14733124080_9bc91a7002_zDure semaine pour la démocratie (provinciale) au Canada. Selon des révélations de Radio-Canada, l’actuel président du Conseil du Trésor du Québec, Sam Hamad, aurait été impliqué directement dans une affaire de trafic de d’influences avec Marc-Yvan Côté, mis en cause par la Commission Charbonneau dans les stratagèmes de financement politique illégaux et l’une des sept personnes arrêtées dans la frappe de l’UPAC, le 17 mars dernier. Devant l’ampleur de ces révélations, M. Hamad a dû se résoudre à quitter temporairement ses fonctions, le temps que le Commissaire à l’éthique du Québec fasse enquête.

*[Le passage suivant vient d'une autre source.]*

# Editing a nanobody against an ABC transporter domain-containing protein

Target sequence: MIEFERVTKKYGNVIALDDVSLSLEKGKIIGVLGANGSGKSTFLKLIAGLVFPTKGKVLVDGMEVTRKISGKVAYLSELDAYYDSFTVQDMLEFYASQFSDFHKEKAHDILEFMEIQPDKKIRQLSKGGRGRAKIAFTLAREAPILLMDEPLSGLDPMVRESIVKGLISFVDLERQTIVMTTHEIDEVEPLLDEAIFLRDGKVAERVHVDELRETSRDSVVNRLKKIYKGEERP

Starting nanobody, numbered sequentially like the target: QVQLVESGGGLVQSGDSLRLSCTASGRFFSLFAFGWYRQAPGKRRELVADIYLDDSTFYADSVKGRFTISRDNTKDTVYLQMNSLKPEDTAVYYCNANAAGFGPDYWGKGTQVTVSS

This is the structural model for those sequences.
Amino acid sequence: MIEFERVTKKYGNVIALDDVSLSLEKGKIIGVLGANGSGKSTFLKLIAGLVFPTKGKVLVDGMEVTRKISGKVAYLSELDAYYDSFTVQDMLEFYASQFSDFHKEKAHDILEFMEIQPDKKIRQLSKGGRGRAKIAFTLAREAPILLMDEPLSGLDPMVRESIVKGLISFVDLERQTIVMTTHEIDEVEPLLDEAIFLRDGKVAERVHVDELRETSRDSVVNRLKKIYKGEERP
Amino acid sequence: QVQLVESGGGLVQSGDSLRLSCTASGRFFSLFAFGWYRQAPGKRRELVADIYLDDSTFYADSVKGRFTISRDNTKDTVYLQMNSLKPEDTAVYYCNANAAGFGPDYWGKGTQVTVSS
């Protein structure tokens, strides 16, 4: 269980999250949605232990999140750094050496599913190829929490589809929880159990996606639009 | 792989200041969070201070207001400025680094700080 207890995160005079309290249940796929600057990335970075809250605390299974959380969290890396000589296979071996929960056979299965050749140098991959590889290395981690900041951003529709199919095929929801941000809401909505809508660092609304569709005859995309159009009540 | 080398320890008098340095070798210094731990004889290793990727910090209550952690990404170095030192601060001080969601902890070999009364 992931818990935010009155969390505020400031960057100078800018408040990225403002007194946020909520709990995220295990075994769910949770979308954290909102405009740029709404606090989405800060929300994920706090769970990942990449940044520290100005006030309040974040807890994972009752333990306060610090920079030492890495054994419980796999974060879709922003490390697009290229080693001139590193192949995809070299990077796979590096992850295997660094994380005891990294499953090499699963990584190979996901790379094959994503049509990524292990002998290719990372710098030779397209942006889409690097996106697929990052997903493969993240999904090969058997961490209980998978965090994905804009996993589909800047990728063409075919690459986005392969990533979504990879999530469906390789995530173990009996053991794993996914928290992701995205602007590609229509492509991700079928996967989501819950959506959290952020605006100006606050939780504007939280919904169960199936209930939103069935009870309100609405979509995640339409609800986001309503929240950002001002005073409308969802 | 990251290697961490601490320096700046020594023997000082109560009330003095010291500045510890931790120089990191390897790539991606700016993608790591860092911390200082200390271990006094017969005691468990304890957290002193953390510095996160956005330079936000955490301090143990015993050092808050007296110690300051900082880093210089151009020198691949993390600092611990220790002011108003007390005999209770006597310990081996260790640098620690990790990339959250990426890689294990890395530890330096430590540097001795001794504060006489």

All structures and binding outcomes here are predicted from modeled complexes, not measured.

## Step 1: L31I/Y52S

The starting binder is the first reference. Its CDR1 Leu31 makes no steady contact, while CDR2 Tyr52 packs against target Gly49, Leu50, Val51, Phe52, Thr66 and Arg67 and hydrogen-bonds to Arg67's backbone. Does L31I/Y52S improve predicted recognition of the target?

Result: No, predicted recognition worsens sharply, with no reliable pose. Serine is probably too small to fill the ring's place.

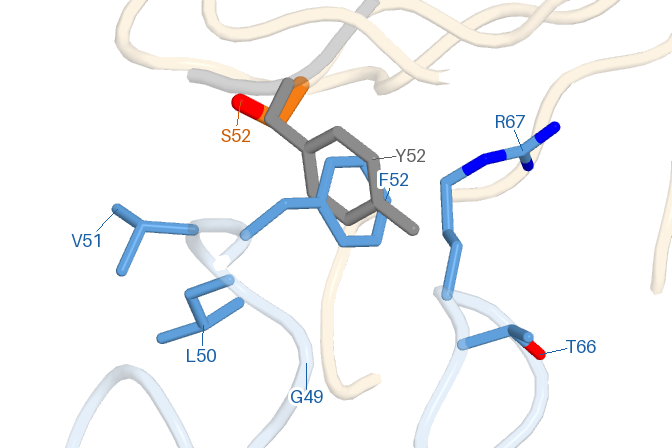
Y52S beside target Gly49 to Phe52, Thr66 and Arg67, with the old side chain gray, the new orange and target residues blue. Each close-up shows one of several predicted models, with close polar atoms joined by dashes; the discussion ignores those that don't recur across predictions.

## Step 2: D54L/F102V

En parallèle, des révélations du Globe and Mail et du Toronto Star nous apprennent que les règles de financement des libéraux d’Ontario n’ont absolument rien à envier à celles des libéraux québécois dans les belles années pré-Commission Charbonneau. En effet, alors qu’au Québec un député-ministre devait, à l’époque, recueillir jusqu’à 100 000$ en financement par année, du côté de l’Ontario, on apprend que la fourchette oscille entre 250 000, 300 000, voire 500 000$ par année. Ces chiffres ont de quoi faire sourciller, surtout lorsqu’on sait que l’Ontario est dans une période de déficits budgétaires importants, au moins jusqu’en 2016-2017. L’image qui en résulte pour le commun des contribuables est plutôt désastreuse.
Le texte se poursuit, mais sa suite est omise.